◆ Provided information:
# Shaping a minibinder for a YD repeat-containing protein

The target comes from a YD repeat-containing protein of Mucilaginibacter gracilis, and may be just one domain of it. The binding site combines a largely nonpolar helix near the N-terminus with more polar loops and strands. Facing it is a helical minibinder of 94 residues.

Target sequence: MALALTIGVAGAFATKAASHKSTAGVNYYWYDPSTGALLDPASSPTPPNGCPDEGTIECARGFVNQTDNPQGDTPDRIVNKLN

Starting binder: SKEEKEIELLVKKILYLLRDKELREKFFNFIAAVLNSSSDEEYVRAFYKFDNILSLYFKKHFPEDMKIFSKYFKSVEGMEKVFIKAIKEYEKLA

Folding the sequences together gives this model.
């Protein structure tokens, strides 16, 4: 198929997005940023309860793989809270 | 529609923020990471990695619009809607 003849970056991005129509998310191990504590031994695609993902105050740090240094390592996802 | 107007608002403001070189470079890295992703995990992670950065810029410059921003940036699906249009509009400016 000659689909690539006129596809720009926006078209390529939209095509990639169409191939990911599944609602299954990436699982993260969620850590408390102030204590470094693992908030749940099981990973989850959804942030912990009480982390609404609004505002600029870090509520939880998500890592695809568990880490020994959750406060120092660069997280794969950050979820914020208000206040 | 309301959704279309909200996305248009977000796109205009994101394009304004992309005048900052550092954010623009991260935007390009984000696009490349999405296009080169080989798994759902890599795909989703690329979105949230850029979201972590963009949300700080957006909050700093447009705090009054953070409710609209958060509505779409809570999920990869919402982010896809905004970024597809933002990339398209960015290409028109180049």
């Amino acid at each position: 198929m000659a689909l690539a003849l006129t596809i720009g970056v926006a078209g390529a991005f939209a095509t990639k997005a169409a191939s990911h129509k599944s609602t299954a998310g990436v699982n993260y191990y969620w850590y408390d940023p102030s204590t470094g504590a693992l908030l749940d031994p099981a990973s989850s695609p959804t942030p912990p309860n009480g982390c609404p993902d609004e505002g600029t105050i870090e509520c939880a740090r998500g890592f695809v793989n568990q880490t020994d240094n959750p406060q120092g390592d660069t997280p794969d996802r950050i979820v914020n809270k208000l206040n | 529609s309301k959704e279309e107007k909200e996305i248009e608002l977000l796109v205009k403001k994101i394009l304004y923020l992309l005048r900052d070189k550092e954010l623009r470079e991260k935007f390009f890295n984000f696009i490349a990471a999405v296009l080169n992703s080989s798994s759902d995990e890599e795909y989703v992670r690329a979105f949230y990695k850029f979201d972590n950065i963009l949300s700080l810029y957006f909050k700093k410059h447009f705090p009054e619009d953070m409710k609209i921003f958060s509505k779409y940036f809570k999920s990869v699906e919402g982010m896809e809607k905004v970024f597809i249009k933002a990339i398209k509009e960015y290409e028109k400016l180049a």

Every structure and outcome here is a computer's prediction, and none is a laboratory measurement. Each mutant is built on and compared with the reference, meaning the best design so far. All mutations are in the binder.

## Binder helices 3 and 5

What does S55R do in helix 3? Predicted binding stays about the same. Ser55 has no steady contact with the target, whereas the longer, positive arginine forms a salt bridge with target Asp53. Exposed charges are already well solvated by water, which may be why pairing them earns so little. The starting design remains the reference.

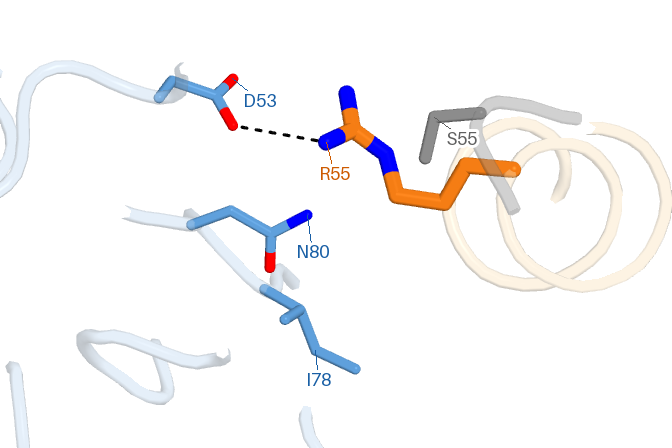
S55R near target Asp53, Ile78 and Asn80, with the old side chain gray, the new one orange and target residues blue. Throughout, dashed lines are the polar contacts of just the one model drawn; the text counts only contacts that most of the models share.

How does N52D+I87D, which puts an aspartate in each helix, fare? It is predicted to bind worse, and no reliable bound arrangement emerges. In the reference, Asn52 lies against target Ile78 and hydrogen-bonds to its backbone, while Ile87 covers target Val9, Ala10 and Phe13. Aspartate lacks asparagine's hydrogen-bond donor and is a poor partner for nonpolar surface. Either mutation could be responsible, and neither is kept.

--

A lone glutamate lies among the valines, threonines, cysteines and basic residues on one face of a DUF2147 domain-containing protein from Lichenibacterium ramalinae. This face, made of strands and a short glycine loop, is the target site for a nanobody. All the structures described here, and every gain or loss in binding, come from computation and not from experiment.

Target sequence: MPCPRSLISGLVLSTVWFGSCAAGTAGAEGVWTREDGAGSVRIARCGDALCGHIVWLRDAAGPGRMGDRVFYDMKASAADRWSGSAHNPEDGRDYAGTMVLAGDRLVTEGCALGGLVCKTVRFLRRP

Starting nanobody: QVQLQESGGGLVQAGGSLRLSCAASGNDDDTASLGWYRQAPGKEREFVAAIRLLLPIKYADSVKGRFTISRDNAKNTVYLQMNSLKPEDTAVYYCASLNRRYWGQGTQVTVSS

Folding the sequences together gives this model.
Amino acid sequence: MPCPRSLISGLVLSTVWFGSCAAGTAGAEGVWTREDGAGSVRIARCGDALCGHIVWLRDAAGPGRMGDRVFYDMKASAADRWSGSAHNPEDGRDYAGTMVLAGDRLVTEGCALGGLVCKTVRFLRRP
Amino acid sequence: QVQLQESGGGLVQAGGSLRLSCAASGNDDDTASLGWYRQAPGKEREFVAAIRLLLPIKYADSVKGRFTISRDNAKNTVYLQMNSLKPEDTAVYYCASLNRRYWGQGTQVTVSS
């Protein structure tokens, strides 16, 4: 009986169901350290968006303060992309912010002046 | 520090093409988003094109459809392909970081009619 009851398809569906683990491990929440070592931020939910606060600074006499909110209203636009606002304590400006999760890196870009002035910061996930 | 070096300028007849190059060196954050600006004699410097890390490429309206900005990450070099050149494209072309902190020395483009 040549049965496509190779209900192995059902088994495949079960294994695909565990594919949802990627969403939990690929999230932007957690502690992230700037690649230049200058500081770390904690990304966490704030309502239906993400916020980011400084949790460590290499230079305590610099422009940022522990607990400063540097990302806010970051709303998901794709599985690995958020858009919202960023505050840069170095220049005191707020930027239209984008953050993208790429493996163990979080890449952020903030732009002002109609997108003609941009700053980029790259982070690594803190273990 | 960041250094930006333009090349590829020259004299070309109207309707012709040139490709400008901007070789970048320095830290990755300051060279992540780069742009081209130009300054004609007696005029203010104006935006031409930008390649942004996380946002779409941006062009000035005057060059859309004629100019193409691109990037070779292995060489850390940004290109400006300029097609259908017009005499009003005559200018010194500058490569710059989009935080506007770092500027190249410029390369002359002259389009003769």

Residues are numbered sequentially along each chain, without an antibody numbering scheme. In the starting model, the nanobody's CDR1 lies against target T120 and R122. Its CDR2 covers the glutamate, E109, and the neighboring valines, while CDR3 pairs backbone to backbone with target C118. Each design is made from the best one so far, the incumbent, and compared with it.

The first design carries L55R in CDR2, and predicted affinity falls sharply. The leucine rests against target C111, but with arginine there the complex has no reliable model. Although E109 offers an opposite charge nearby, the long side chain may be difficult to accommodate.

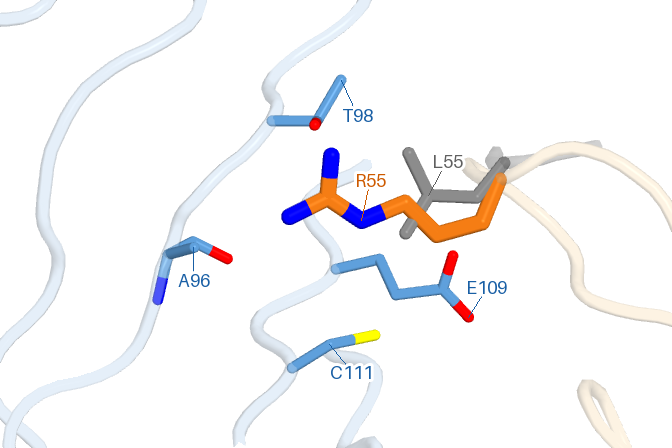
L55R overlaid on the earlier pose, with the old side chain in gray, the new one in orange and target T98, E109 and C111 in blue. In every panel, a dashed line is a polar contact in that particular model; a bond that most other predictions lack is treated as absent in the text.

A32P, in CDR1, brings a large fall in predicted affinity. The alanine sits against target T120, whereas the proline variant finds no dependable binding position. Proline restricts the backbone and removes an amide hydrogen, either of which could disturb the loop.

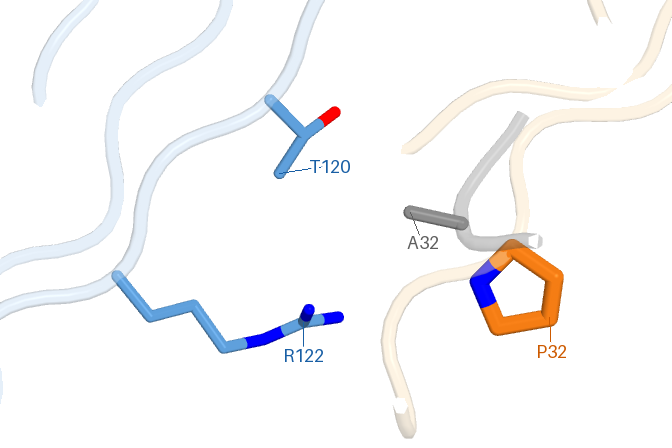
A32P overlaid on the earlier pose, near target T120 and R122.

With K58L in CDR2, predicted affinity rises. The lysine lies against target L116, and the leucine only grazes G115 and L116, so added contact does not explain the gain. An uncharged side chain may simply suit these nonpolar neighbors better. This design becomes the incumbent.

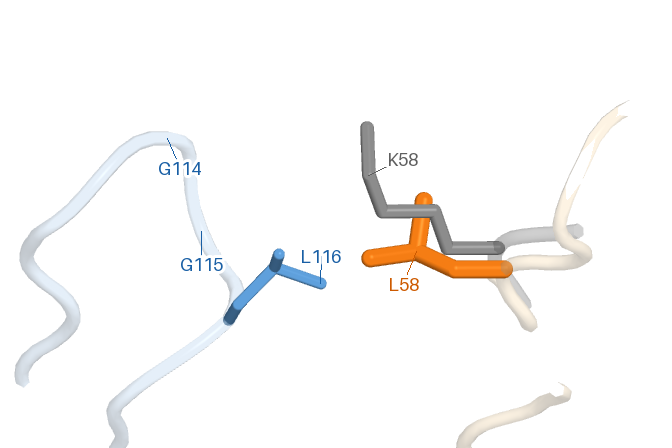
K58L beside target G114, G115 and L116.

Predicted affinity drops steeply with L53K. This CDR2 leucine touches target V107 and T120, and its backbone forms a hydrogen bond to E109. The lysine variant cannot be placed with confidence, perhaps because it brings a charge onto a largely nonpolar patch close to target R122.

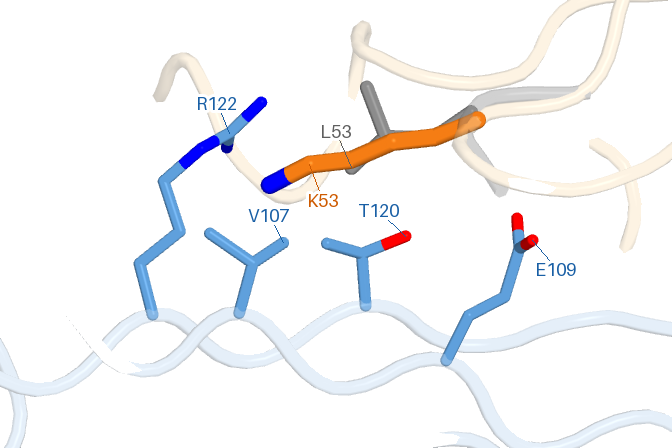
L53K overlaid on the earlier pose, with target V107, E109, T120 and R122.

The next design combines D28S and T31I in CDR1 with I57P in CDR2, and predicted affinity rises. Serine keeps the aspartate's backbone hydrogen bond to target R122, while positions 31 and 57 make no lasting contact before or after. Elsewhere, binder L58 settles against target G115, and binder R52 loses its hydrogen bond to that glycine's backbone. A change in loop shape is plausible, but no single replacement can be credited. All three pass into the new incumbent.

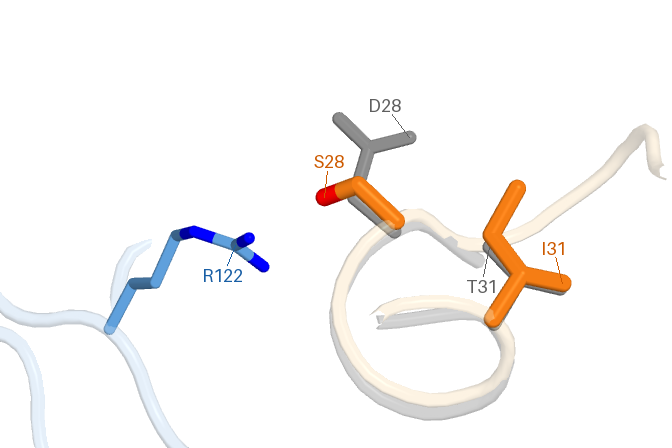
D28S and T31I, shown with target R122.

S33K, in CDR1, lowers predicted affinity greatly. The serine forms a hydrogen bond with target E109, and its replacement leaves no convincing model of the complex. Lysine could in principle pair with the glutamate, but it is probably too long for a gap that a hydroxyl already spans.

* * *

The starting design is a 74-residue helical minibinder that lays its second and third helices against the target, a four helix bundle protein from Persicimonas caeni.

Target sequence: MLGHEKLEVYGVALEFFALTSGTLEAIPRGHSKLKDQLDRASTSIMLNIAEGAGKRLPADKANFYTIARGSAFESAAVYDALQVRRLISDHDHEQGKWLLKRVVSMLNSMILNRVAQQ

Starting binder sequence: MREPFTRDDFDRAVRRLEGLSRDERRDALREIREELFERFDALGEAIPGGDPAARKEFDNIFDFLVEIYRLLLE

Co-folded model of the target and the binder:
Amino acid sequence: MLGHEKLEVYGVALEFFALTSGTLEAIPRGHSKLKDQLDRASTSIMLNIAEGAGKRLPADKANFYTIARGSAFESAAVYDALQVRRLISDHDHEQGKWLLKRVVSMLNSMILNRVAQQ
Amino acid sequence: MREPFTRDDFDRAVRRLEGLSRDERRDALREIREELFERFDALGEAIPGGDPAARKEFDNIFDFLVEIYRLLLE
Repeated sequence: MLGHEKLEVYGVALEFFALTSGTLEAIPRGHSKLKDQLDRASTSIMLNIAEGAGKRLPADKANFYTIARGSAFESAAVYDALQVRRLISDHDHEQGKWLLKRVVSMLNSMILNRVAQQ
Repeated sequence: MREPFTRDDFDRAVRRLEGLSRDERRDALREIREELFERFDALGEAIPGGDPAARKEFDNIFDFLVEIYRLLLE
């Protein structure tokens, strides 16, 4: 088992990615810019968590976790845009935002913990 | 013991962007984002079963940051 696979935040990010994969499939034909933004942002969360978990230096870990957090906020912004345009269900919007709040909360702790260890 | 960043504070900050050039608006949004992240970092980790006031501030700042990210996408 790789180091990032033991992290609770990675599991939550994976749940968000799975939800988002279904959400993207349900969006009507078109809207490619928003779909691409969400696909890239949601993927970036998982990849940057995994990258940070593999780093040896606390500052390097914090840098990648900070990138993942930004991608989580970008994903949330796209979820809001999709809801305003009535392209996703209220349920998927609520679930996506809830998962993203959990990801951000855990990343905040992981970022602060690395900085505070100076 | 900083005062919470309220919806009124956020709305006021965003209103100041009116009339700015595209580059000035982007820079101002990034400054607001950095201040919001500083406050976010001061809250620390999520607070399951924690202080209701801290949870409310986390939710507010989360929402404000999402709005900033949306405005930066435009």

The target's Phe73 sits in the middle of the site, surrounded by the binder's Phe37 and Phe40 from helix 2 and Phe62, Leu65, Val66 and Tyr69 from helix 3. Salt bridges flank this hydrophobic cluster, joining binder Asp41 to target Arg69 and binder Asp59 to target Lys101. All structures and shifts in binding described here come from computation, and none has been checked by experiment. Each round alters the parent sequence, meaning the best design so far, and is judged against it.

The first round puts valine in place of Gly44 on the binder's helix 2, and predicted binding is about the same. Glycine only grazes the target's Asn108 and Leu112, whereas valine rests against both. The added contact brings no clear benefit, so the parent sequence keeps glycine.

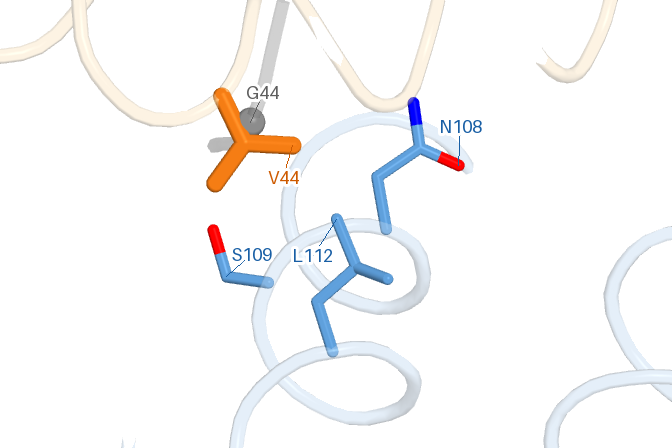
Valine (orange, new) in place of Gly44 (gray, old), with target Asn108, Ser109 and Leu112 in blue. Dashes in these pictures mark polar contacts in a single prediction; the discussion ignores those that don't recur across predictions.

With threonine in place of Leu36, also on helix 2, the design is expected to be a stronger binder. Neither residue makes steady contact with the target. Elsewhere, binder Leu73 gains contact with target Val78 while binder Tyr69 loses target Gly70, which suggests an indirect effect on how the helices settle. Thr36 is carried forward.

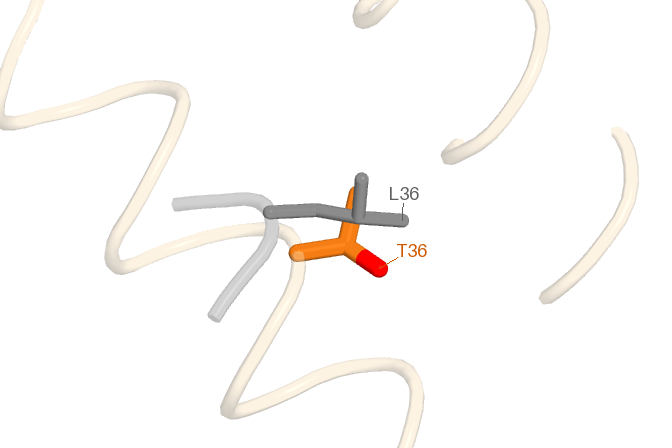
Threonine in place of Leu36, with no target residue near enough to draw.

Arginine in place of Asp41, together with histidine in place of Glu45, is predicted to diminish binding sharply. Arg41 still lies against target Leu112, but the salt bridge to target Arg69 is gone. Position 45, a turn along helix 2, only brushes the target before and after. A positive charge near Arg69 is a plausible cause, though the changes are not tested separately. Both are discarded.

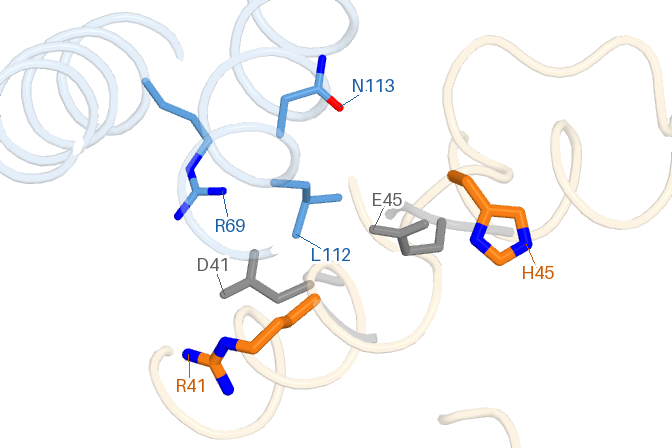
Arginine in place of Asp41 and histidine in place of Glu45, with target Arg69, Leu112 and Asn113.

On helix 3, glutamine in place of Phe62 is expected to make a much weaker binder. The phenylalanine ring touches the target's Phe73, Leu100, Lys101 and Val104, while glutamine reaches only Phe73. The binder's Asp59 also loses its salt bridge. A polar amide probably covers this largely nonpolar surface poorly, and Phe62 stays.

◆ Work request: In the records above, find each line that mentions the word "stays", and copy it.

◆ Completed exercise:
What does S55R do in helix 3? Predicted binding stays about the same. Ser55 has no steady contact with the target, whereas the longer, positive arginine forms a salt bridge with target Asp53. Exposed charges are already well solvated by water, which may be why pairing them earns so little. The starting design remains the reference.
On helix 3, glutamine in place of Phe62 is expected to make a much weaker binder. The phenylalanine ring touches the target's Phe73, Leu100, Lys101 and Val104, while glutamine reaches only Phe73. The binder's Asp59 also loses its salt bridge. A polar amide probably covers this largely nonpolar surface poorly, and Phe62 stays.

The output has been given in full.